The past twelve months in particular have put a greater strain on mental health, with around 37.9 percent of Australians stating their emotional wellbeing has been worse than usual (and even the worst it’s ever been).

This isn’t just exclusive to Australians, either – earlier this year, the Harvard Business Review reported that 85 percent of people globally have experienced a decline in their general wellbeing since the start of the pandemic.

So, in the midst of Mental Health Month, we caught up with two health professionals to see what we can do about it.

What strategies can we use to support our mental wellbeing?

Australian psychologist Jaimie Bloch says she has seen the impact that lockdowns, closed borders and lack of connection this past winter have had on people’s physical and mental wellbeing. 

“This second year of the pandemic has been felt a lot more intensely by the general population,” says Jaimie. “We are all experiencing pandemic fatigue. 2020 had its own challenges with the emergence of COVID-19, and now 2021 has been much the same with extreme uncertainty and on-off lockdowns.”

Ongoing exposure to stress, on-off lockdowns and ongoing instability can fuel emotional exhaustion, Jaimie says. And, on top of that, many of us are currently expected to work full-time hours or study-full time at home with limited social connection and interactions. 

“When people work continuously without the ability to recharge and re-energise through holidays, social gatherings or engaging in passions, that’s when burnout strikes,” says Jaimie. 

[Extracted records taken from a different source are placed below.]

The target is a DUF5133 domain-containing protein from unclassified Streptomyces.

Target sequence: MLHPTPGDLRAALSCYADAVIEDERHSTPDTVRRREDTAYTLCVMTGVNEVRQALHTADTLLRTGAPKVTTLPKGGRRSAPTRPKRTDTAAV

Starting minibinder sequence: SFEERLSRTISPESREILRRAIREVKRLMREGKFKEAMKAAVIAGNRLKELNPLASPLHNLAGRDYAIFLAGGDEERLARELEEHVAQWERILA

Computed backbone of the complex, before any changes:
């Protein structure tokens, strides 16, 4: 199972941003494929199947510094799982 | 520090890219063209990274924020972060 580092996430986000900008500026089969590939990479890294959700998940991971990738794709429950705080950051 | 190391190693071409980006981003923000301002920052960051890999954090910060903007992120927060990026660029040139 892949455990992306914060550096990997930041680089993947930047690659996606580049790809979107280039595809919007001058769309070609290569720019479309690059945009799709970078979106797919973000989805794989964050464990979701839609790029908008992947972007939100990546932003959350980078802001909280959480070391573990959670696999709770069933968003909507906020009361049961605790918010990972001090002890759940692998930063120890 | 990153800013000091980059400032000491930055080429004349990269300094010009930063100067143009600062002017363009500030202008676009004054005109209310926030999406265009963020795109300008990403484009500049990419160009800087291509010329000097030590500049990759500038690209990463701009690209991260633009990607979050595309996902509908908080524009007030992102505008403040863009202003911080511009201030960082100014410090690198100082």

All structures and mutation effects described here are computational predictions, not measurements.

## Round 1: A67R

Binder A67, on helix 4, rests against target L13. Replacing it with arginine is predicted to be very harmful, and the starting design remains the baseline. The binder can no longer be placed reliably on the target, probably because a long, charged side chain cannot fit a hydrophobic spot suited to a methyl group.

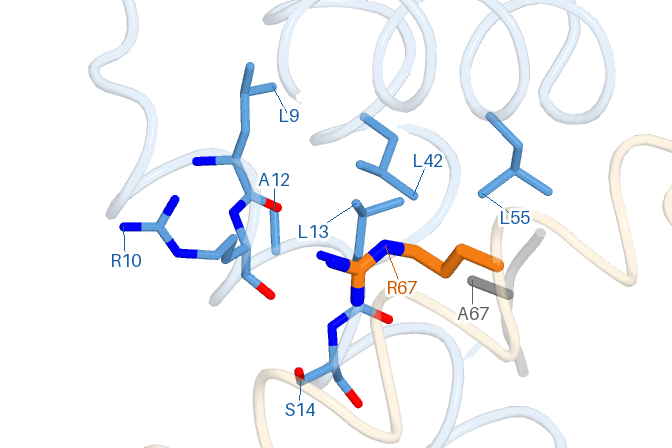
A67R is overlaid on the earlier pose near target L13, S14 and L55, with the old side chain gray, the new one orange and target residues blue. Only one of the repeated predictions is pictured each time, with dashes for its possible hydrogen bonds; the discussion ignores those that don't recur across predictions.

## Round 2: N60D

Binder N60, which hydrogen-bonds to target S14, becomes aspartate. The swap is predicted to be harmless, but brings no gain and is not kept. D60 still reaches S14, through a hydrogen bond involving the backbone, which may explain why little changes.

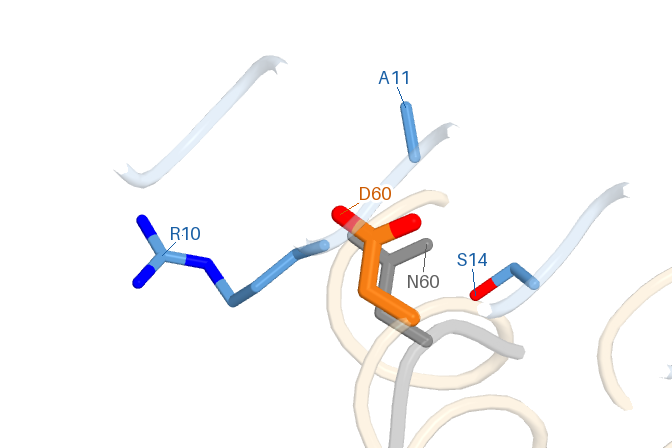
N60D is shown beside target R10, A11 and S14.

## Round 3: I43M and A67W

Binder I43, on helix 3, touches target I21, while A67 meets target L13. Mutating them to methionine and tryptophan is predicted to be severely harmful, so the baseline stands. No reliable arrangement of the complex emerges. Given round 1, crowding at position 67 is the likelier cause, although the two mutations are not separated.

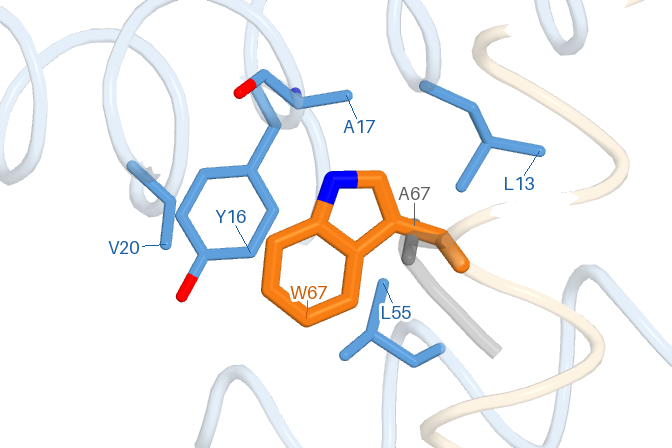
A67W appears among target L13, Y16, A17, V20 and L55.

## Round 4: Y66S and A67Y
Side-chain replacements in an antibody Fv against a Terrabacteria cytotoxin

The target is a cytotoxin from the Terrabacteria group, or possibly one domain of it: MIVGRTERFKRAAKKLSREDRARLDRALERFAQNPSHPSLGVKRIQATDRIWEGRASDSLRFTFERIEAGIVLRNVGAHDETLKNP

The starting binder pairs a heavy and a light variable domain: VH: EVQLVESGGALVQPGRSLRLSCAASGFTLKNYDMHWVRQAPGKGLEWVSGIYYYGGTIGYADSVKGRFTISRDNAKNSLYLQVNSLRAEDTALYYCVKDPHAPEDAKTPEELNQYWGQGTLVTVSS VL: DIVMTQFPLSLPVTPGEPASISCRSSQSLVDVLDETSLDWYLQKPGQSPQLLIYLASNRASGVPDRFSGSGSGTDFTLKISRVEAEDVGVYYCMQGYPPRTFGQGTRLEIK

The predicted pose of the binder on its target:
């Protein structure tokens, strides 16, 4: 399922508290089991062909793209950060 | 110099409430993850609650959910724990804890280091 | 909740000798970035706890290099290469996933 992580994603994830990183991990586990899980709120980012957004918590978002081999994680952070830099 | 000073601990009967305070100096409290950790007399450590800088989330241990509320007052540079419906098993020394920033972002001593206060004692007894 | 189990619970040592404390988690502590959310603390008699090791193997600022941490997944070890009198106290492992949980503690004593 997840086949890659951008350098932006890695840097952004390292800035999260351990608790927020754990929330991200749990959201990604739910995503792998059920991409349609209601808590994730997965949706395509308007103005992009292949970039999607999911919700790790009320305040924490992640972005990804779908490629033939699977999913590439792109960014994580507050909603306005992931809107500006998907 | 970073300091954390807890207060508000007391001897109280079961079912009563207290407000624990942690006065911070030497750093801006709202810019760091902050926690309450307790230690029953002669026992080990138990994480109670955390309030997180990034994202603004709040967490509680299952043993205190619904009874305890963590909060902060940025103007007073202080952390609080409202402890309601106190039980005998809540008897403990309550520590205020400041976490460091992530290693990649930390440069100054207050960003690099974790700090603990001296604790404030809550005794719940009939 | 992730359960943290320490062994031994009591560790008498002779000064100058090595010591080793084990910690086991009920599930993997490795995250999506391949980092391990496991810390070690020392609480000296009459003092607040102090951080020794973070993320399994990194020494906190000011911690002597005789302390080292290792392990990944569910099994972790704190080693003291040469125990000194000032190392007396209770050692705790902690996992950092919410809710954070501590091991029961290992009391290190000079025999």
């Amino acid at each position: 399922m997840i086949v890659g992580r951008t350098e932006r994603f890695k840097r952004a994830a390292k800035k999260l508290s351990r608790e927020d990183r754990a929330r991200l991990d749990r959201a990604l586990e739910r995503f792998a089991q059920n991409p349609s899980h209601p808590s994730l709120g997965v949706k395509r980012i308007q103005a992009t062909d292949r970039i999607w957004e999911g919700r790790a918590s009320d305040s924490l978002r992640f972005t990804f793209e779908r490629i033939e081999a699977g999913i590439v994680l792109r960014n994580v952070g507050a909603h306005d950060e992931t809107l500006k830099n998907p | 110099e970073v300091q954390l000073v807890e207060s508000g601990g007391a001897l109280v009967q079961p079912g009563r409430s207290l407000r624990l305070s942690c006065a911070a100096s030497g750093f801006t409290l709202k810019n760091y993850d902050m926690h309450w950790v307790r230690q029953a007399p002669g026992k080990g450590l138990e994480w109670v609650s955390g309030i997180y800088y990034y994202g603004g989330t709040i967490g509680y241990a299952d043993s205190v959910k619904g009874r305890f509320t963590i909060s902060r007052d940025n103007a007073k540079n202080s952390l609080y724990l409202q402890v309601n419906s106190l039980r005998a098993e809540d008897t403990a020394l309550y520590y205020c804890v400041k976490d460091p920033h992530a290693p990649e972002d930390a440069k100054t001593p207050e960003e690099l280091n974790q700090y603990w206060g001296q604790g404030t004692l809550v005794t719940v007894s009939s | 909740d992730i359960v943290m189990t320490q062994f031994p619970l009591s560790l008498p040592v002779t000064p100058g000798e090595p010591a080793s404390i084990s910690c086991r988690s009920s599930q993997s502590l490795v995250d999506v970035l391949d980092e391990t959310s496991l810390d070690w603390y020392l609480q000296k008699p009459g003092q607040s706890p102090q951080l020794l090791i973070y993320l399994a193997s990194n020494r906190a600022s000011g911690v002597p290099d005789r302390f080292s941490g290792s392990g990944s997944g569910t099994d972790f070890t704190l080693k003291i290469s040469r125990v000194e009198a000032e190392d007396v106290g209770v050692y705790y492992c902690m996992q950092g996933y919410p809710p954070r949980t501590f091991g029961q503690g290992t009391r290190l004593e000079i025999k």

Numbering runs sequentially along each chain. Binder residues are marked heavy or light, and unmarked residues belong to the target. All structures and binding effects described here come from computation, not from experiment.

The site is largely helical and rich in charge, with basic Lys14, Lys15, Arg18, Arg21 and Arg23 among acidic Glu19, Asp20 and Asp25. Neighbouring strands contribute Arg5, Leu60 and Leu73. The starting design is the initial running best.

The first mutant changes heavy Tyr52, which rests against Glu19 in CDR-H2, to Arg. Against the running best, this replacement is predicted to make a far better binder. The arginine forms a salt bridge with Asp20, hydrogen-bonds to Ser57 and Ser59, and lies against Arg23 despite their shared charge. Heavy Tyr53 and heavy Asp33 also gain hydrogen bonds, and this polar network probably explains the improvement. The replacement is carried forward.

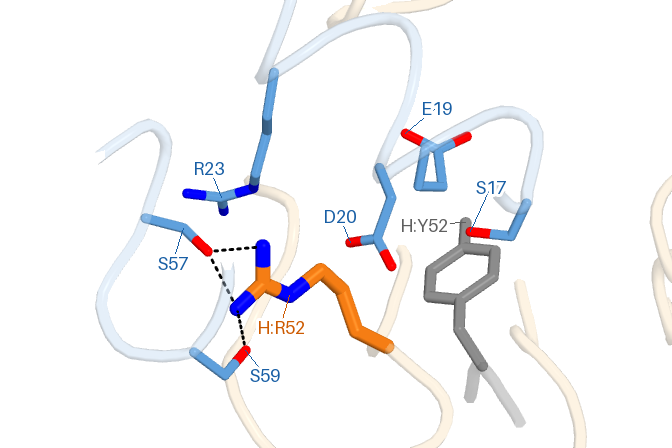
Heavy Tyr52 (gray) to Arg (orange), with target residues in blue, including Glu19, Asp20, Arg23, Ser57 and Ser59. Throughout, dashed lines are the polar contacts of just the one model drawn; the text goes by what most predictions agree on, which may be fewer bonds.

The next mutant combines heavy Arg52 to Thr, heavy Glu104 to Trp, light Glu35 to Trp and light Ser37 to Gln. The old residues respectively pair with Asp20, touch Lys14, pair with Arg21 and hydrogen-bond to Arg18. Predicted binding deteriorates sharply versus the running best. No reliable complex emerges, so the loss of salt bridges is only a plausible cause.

Fortunately, she says that with spring being a natural time for renewal, there are simple yet effective strategies we can incorporate into our daily routines to support and improve our mental and physical wellbeing.  

“It is important to focus on the mind, body and soul together when we approach our overall wellbeing,” Jaimie says. “Having a good routine in place for your mind, moving your body every day and focusing on your passions  are all great ways to nourish ourselves holistically.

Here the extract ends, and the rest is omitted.